> [WHAT THE TASK ASKS]: Copy all entries without alteration and skip the pictures they hold.

> [DATA RECORDS]:
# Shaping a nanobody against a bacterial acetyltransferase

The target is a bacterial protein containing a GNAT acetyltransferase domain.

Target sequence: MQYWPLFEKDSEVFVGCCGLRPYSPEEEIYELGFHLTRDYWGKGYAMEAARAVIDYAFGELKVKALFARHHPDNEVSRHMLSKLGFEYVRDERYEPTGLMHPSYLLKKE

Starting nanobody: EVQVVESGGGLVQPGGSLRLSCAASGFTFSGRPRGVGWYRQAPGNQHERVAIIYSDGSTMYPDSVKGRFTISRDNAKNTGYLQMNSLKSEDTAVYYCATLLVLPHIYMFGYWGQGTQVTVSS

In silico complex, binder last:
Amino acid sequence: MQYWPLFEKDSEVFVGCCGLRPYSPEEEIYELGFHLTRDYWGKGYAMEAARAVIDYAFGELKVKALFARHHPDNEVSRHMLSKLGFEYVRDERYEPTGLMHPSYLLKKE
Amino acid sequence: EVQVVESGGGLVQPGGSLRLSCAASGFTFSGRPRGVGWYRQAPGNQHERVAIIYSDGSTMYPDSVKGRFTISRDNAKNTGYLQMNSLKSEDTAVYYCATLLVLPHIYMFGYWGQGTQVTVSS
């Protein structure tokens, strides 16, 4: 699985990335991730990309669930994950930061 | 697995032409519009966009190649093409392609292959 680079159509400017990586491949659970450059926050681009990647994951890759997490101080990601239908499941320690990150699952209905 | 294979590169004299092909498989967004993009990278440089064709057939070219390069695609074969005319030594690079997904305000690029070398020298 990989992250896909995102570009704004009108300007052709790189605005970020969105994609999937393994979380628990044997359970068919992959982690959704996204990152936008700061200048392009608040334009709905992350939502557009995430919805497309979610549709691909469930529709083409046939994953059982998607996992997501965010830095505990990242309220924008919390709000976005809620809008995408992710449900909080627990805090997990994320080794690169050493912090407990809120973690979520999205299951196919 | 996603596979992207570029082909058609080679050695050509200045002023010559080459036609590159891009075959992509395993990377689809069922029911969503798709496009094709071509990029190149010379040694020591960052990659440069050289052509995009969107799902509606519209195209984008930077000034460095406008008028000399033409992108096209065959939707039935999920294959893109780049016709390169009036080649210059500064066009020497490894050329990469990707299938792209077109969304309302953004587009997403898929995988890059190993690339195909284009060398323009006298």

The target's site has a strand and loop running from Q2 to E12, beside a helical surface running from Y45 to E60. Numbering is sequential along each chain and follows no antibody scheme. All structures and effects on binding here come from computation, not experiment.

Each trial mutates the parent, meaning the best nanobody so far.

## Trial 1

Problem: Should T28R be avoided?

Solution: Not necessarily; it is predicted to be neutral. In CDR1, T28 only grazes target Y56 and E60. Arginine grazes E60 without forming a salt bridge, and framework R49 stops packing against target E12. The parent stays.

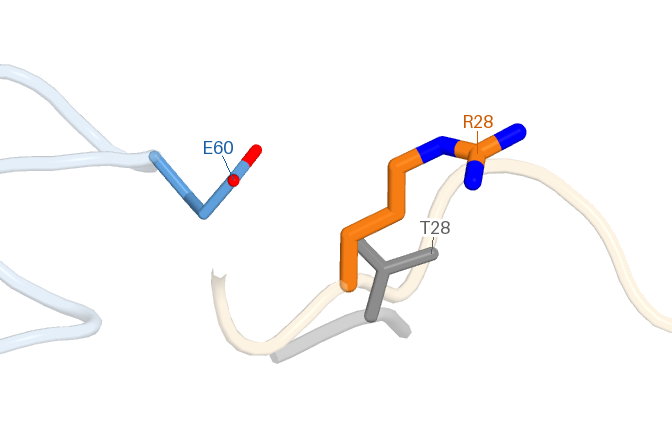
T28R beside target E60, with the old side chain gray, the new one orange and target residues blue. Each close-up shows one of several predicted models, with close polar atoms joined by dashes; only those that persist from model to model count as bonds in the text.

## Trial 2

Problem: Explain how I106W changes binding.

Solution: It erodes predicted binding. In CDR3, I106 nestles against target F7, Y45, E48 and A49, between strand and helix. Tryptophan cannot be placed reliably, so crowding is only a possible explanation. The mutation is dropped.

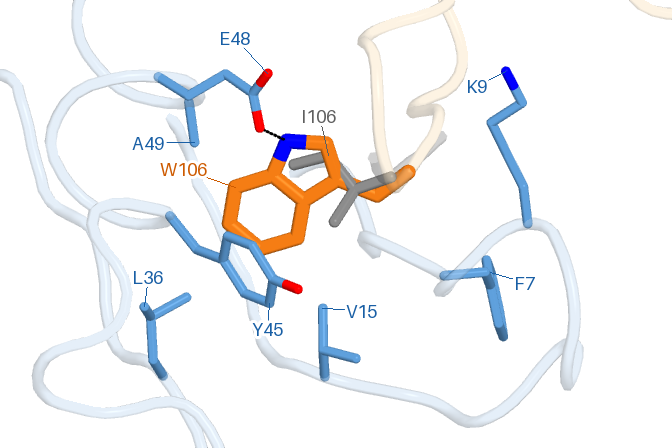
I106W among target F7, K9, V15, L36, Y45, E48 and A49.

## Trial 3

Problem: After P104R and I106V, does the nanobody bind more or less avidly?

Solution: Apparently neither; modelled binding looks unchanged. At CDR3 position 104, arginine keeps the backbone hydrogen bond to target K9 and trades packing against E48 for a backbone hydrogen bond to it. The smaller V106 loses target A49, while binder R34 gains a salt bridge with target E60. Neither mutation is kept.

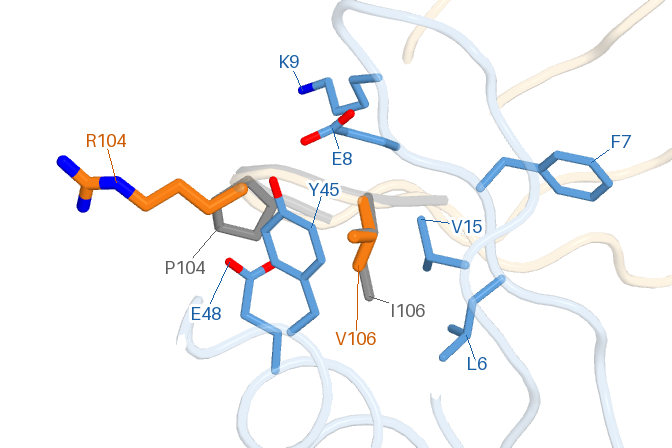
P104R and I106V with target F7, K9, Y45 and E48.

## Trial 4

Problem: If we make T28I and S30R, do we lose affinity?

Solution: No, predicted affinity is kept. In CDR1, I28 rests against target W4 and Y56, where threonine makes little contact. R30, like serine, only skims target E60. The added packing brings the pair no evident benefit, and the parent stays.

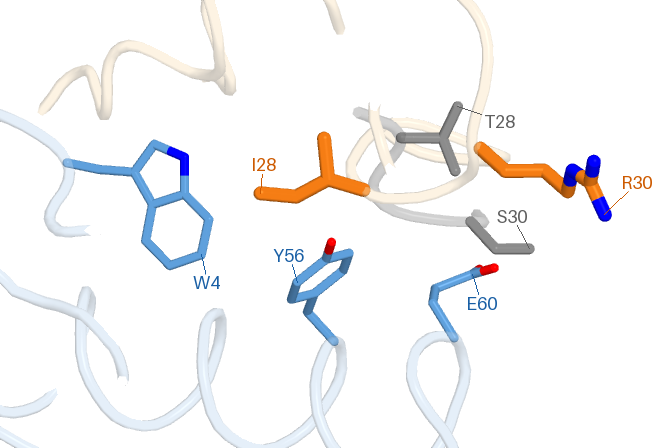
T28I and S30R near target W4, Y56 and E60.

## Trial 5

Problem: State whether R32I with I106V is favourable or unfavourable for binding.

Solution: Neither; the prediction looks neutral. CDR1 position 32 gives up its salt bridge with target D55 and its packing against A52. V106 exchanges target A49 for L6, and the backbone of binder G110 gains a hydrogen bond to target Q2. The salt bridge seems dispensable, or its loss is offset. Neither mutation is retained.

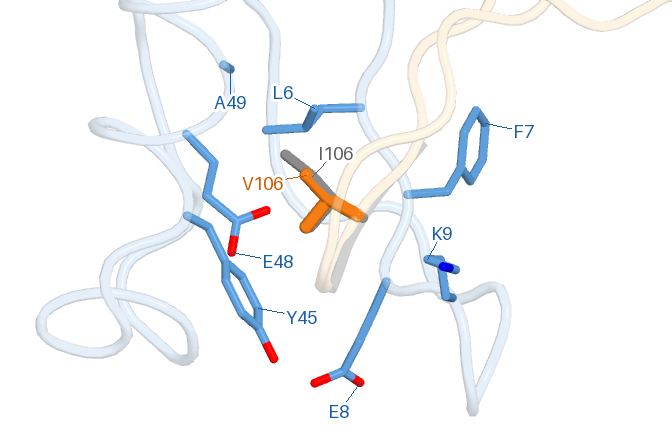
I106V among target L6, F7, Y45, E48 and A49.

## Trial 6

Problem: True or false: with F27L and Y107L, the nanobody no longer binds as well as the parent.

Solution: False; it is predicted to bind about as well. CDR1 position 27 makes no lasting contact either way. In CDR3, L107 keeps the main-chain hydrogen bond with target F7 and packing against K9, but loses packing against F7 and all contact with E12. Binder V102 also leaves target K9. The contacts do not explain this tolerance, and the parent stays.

> [WRITTEN SOLUTION]:
# Shaping a nanobody against a bacterial acetyltransferase

The target is a bacterial protein containing a GNAT acetyltransferase domain.

Target sequence: MQYWPLFEKDSEVFVGCCGLRPYSPEEEIYELGFHLTRDYWGKGYAMEAARAVIDYAFGELKVKALFARHHPDNEVSRHMLSKLGFEYVRDERYEPTGLMHPSYLLKKE

Starting nanobody: EVQVVESGGGLVQPGGSLRLSCAASGFTFSGRPRGVGWYRQAPGNQHERVAIIYSDGSTMYPDSVKGRFTISRDNAKNTGYLQMNSLKSEDTAVYYCATLLVLPHIYMFGYWGQGTQVTVSS

In silico complex, binder last:
Amino acid sequence: MQYWPLFEKDSEVFVGCCGLRPYSPEEEIYELGFHLTRDYWGKGYAMEAARAVIDYAFGELKVKALFARHHPDNEVSRHMLSKLGFEYVRDERYEPTGLMHPSYLLKKE
Amino acid sequence: EVQVVESGGGLVQPGGSLRLSCAASGFTFSGRPRGVGWYRQAPGNQHERVAIIYSDGSTMYPDSVKGRFTISRDNAKNTGYLQMNSLKSEDTAVYYCATLLVLPHIYMFGYWGQGTQVTVSS
């Protein structure tokens, strides 16, 4: 699985990335991730990309669930994950930061 | 697995032409519009966009190649093409392609292959 680079159509400017990586491949659970450059926050681009990647994951890759997490101080990601239908499941320690990150699952209905 | 294979590169004299092909498989967004993009990278440089064709057939070219390069695609074969005319030594690079997904305000690029070398020298 990989992250896909995102570009704004009108300007052709790189605005970020969105994609999937393994979380628990044997359970068919992959982690959704996204990152936008700061200048392009608040334009709905992350939502557009995430919805497309979610549709691909469930529709083409046939994953059982998607996992997501965010830095505990990242309220924008919390709000976005809620809008995408992710449900909080627990805090997990994320080794690169050493912090407990809120973690979520999205299951196919 | 996603596979992207570029082909058609080679050695050509200045002023010559080459036609590159891009075959992509395993990377689809069922029911969503798709496009094709071509990029190149010379040694020591960052990659440069050289052509995009969107799902509606519209195209984008930077000034460095406008008028000399033409992108096209065959939707039935999920294959893109780049016709390169009036080649210059500064066009020497490894050329990469990707299938792209077109969304309302953004587009997403898929995988890059190993690339195909284009060398323009006298």

The target's site has a strand and loop running from Q2 to E12, beside a helical surface running from Y45 to E60. Numbering is sequential along each chain and follows no antibody scheme. All structures and effects on binding here come from computation, not experiment.

Each trial mutates the parent, meaning the best nanobody so far.

## Trial 1

Problem: Should T28R be avoided?

Solution: Not necessarily; it is predicted to be neutral. In CDR1, T28 only grazes target Y56 and E60. Arginine grazes E60 without forming a salt bridge, and framework R49 stops packing against target E12. The parent stays.

T28R beside target E60, with the old side chain gray, the new one orange and target residues blue. Each close-up shows one of several predicted models, with close polar atoms joined by dashes; only those that persist from model to model count as bonds in the text.

## Trial 2

Problem: Explain how I106W changes binding.

Solution: It erodes predicted binding. In CDR3, I106 nestles against target F7, Y45, E48 and A49, between strand and helix. Tryptophan cannot be placed reliably, so crowding is only a possible explanation. The mutation is dropped.

I106W among target F7, K9, V15, L36, Y45, E48 and A49.

## Trial 3

Problem: After P104R and I106V, does the nanobody bind more or less avidly?

Solution: Apparently neither; modelled binding looks unchanged. At CDR3 position 104, arginine keeps the backbone hydrogen bond to target K9 and trades packing against E48 for a backbone hydrogen bond to it. The smaller V106 loses target A49, while binder R34 gains a salt bridge with target E60. Neither mutation is kept.

P104R and I106V with target F7, K9, Y45 and E48.

## Trial 4

Problem: If we make T28I and S30R, do we lose affinity?

Solution: No, predicted affinity is kept. In CDR1, I28 rests against target W4 and Y56, where threonine makes little contact. R30, like serine, only skims target E60. The added packing brings the pair no evident benefit, and the parent stays.

T28I and S30R near target W4, Y56 and E60.

## Trial 5

Problem: State whether R32I with I106V is favourable or unfavourable for binding.

Solution: Neither; the prediction looks neutral. CDR1 position 32 gives up its salt bridge with target D55 and its packing against A52. V106 exchanges target A49 for L6, and the backbone of binder G110 gains a hydrogen bond to target Q2. The salt bridge seems dispensable, or its loss is offset. Neither mutation is retained.

I106V among target L6, F7, Y45, E48 and A49.

## Trial 6

Problem: True or false: with F27L and Y107L, the nanobody no longer binds as well as the parent.

Solution: False; it is predicted to bind about as well. CDR1 position 27 makes no lasting contact either way. In CDR3, L107 keeps the main-chain hydrogen bond with target F7 and packing against K9, but loses packing against F7 and all contact with E12. Binder V102 also leaves target K9. The contacts do not explain this tolerance, and the parent stays.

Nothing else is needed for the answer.